====== The data

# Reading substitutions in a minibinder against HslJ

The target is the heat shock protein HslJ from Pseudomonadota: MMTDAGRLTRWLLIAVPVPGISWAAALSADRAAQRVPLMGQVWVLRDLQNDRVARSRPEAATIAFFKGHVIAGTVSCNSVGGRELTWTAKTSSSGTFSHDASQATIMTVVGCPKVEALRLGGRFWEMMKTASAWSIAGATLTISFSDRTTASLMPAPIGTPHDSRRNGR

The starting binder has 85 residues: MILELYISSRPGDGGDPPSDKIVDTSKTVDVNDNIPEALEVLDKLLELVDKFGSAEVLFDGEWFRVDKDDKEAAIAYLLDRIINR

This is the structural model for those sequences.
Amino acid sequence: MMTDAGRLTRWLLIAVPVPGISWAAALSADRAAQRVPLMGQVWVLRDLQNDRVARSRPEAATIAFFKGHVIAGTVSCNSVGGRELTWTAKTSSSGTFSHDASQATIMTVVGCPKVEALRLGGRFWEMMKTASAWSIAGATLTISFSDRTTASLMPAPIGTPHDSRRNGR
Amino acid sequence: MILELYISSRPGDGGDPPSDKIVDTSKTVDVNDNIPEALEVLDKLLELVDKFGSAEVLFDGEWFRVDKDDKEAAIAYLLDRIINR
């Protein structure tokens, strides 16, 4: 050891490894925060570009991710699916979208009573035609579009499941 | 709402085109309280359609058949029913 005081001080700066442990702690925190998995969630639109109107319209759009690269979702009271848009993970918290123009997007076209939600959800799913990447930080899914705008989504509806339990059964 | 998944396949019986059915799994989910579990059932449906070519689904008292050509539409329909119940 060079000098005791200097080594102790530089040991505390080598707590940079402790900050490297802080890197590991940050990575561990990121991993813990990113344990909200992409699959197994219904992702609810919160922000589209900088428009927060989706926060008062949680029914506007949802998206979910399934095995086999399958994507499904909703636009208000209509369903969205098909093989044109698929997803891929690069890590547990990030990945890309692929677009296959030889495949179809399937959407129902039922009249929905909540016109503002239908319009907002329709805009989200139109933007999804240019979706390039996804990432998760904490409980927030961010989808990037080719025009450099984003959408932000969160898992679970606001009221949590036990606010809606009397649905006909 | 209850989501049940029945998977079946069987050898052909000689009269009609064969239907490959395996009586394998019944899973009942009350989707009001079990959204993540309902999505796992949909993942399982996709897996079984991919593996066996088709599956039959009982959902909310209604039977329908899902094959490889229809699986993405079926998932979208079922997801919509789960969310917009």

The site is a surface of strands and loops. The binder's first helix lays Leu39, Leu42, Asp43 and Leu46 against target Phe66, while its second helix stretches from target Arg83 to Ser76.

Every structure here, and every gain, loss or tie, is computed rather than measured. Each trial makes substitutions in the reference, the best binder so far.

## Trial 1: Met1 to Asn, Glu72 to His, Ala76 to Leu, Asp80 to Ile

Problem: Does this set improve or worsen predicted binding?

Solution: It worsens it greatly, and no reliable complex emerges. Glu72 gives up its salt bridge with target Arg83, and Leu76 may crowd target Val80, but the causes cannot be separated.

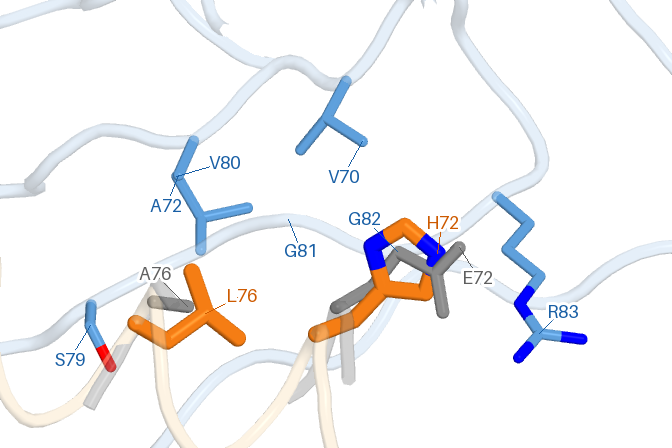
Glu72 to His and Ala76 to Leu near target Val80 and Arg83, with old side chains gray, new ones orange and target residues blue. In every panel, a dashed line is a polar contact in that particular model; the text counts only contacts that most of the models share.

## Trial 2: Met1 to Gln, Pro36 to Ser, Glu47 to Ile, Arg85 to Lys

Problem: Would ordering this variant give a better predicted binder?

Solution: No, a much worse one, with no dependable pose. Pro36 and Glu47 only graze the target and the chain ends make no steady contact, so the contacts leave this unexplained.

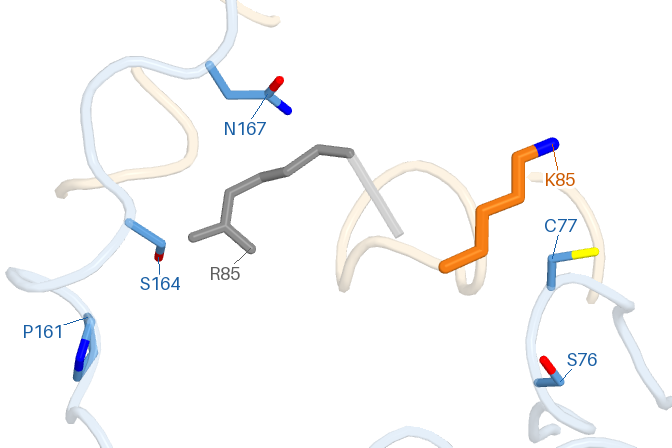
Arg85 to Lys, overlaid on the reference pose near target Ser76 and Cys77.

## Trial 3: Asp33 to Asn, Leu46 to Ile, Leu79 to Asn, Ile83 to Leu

============

== Work item ==
State how many lines of the data above contain the string "model", and give no other words.

== Exercise result ==
2